─── GIVEN DATA

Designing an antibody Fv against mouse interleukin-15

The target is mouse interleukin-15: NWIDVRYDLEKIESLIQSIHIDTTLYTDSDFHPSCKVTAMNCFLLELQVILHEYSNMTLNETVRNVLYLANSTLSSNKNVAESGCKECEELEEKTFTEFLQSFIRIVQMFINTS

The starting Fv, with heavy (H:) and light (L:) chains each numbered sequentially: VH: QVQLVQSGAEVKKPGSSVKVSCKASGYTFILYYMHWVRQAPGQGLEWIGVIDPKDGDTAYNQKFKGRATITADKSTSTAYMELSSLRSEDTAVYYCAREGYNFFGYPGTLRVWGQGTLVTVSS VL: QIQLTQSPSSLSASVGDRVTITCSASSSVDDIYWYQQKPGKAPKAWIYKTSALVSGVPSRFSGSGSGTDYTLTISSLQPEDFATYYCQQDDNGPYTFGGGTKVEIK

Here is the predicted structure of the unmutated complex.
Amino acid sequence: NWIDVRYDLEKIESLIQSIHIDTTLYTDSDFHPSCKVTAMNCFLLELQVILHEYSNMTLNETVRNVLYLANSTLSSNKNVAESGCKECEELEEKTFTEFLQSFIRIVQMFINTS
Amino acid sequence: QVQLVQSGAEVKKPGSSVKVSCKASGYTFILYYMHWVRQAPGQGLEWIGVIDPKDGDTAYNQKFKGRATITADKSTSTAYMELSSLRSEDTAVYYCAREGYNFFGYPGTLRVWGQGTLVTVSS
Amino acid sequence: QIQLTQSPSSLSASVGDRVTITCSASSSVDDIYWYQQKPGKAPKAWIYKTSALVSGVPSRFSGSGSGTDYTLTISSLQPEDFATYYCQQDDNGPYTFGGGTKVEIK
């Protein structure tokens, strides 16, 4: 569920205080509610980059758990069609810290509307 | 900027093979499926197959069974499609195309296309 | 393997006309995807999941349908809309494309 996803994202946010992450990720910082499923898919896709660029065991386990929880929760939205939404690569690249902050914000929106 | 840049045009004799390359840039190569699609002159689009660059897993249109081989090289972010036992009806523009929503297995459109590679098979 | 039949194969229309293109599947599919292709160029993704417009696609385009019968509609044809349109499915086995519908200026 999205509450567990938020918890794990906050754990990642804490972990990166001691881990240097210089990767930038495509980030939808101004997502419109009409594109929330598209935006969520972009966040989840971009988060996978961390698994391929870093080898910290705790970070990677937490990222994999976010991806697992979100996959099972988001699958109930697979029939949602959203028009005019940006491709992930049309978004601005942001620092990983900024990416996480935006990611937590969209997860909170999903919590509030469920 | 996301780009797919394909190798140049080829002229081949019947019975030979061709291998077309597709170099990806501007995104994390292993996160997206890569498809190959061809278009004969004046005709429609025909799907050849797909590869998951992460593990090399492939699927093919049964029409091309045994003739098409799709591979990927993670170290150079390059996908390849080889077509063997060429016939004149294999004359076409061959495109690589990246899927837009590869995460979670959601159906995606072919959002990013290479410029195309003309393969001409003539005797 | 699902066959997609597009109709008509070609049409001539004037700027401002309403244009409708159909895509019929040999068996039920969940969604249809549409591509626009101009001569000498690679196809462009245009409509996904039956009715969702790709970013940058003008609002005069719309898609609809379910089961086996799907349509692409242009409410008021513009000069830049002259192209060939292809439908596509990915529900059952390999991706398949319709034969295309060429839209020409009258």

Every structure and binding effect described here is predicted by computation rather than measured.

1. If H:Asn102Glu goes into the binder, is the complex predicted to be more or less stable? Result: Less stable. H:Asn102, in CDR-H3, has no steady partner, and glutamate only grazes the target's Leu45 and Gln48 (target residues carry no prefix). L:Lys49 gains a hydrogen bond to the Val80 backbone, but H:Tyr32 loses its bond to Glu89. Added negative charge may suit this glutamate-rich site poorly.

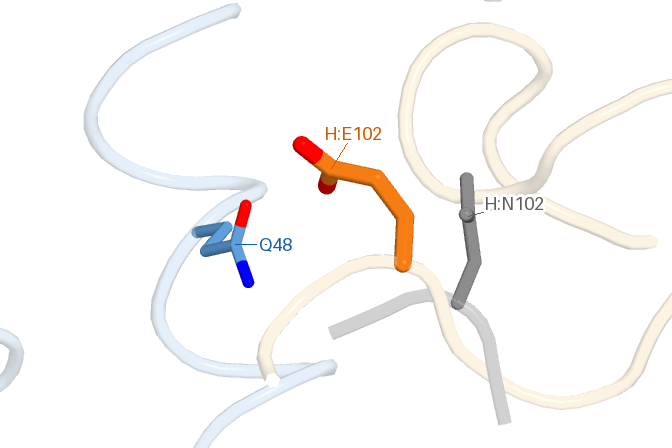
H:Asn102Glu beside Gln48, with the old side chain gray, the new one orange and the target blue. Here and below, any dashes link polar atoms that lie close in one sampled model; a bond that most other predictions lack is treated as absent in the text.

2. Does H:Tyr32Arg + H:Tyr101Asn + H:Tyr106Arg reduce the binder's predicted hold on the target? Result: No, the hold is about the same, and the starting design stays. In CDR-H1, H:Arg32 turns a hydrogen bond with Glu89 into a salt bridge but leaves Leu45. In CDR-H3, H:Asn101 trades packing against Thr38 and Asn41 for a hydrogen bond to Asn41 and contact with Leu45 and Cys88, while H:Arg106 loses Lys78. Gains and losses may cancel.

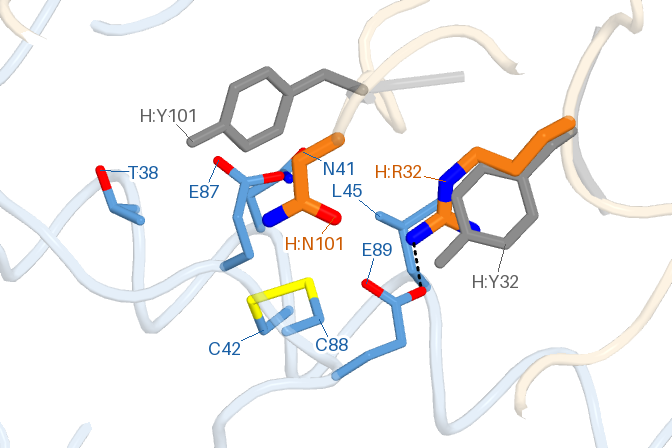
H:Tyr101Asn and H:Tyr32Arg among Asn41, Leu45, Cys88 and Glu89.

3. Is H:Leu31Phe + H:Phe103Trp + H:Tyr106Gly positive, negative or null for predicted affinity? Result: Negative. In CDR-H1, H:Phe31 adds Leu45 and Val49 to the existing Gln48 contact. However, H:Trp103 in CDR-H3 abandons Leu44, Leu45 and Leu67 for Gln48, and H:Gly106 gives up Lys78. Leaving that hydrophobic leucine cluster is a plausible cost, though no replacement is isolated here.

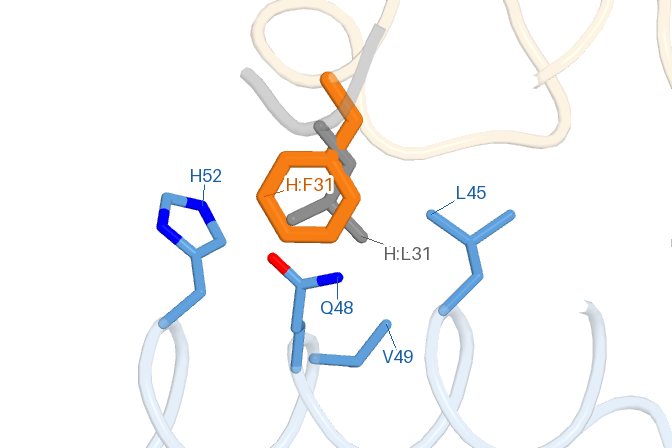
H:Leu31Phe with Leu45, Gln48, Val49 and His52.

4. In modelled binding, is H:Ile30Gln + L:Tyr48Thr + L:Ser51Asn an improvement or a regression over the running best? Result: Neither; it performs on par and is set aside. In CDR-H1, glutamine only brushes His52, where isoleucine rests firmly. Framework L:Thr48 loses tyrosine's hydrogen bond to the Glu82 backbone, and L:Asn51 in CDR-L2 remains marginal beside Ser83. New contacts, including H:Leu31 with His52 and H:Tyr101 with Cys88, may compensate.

──────

* _WHAT YOU ARE ASKED TO DO_: All of the data should come back exactly as written, but without pictures.

* _TASK SOLUTION_:
Designing an antibody Fv against mouse interleukin-15

The target is mouse interleukin-15: NWIDVRYDLEKIESLIQSIHIDTTLYTDSDFHPSCKVTAMNCFLLELQVILHEYSNMTLNETVRNVLYLANSTLSSNKNVAESGCKECEELEEKTFTEFLQSFIRIVQMFINTS

The starting Fv, with heavy (H:) and light (L:) chains each numbered sequentially: VH: QVQLVQSGAEVKKPGSSVKVSCKASGYTFILYYMHWVRQAPGQGLEWIGVIDPKDGDTAYNQKFKGRATITADKSTSTAYMELSSLRSEDTAVYYCAREGYNFFGYPGTLRVWGQGTLVTVSS VL: QIQLTQSPSSLSASVGDRVTITCSASSSVDDIYWYQQKPGKAPKAWIYKTSALVSGVPSRFSGSGSGTDYTLTISSLQPEDFATYYCQQDDNGPYTFGGGTKVEIK

Here is the predicted structure of the unmutated complex.
Amino acid sequence: NWIDVRYDLEKIESLIQSIHIDTTLYTDSDFHPSCKVTAMNCFLLELQVILHEYSNMTLNETVRNVLYLANSTLSSNKNVAESGCKECEELEEKTFTEFLQSFIRIVQMFINTS
Amino acid sequence: QVQLVQSGAEVKKPGSSVKVSCKASGYTFILYYMHWVRQAPGQGLEWIGVIDPKDGDTAYNQKFKGRATITADKSTSTAYMELSSLRSEDTAVYYCAREGYNFFGYPGTLRVWGQGTLVTVSS
Amino acid sequence: QIQLTQSPSSLSASVGDRVTITCSASSSVDDIYWYQQKPGKAPKAWIYKTSALVSGVPSRFSGSGSGTDYTLTISSLQPEDFATYYCQQDDNGPYTFGGGTKVEIK
């Protein structure tokens, strides 16, 4: 569920205080509610980059758990069609810290509307 | 900027093979499926197959069974499609195309296309 | 393997006309995807999941349908809309494309 996803994202946010992450990720910082499923898919896709660029065991386990929880929760939205939404690569690249902050914000929106 | 840049045009004799390359840039190569699609002159689009660059897993249109081989090289972010036992009806523009929503297995459109590679098979 | 039949194969229309293109599947599919292709160029993704417009696609385009019968509609044809349109499915086995519908200026 999205509450567990938020918890794990906050754990990642804490972990990166001691881990240097210089990767930038495509980030939808101004997502419109009409594109929330598209935006969520972009966040989840971009988060996978961390698994391929870093080898910290705790970070990677937490990222994999976010991806697992979100996959099972988001699958109930697979029939949602959203028009005019940006491709992930049309978004601005942001620092990983900024990416996480935006990611937590969209997860909170999903919590509030469920 | 996301780009797919394909190798140049080829002229081949019947019975030979061709291998077309597709170099990806501007995104994390292993996160997206890569498809190959061809278009004969004046005709429609025909799907050849797909590869998951992460593990090399492939699927093919049964029409091309045994003739098409799709591979990927993670170290150079390059996908390849080889077509063997060429016939004149294999004359076409061959495109690589990246899927837009590869995460979670959601159906995606072919959002990013290479410029195309003309393969001409003539005797 | 699902066959997609597009109709008509070609049409001539004037700027401002309403244009409708159909895509019929040999068996039920969940969604249809549409591509626009101009001569000498690679196809462009245009409509996904039956009715969702790709970013940058003008609002005069719309898609609809379910089961086996799907349509692409242009409410008021513009000069830049002259192209060939292809439908596509990915529900059952390999991706398949319709034969295309060429839209020409009258």

Every structure and binding effect described here is predicted by computation rather than measured.

1. If H:Asn102Glu goes into the binder, is the complex predicted to be more or less stable? Result: Less stable. H:Asn102, in CDR-H3, has no steady partner, and glutamate only grazes the target's Leu45 and Gln48 (target residues carry no prefix). L:Lys49 gains a hydrogen bond to the Val80 backbone, but H:Tyr32 loses its bond to Glu89. Added negative charge may suit this glutamate-rich site poorly.

H:Asn102Glu beside Gln48, with the old side chain gray, the new one orange and the target blue. Here and below, any dashes link polar atoms that lie close in one sampled model; a bond that most other predictions lack is treated as absent in the text.

2. Does H:Tyr32Arg + H:Tyr101Asn + H:Tyr106Arg reduce the binder's predicted hold on the target? Result: No, the hold is about the same, and the starting design stays. In CDR-H1, H:Arg32 turns a hydrogen bond with Glu89 into a salt bridge but leaves Leu45. In CDR-H3, H:Asn101 trades packing against Thr38 and Asn41 for a hydrogen bond to Asn41 and contact with Leu45 and Cys88, while H:Arg106 loses Lys78. Gains and losses may cancel.

H:Tyr101Asn and H:Tyr32Arg among Asn41, Leu45, Cys88 and Glu89.

3. Is H:Leu31Phe + H:Phe103Trp + H:Tyr106Gly positive, negative or null for predicted affinity? Result: Negative. In CDR-H1, H:Phe31 adds Leu45 and Val49 to the existing Gln48 contact. However, H:Trp103 in CDR-H3 abandons Leu44, Leu45 and Leu67 for Gln48, and H:Gly106 gives up Lys78. Leaving that hydrophobic leucine cluster is a plausible cost, though no replacement is isolated here.

H:Leu31Phe with Leu45, Gln48, Val49 and His52.

4. In modelled binding, is H:Ile30Gln + L:Tyr48Thr + L:Ser51Asn an improvement or a regression over the running best? Result: Neither; it performs on par and is set aside. In CDR-H1, glutamine only brushes His52, where isoleucine rests firmly. Framework L:Thr48 loses tyrosine's hydrogen bond to the Glu82 backbone, and L:Asn51 in CDR-L2 remains marginal beside Ser83. New contacts, including H:Leu31 with His52 and H:Tyr101 with Cys88, may compensate.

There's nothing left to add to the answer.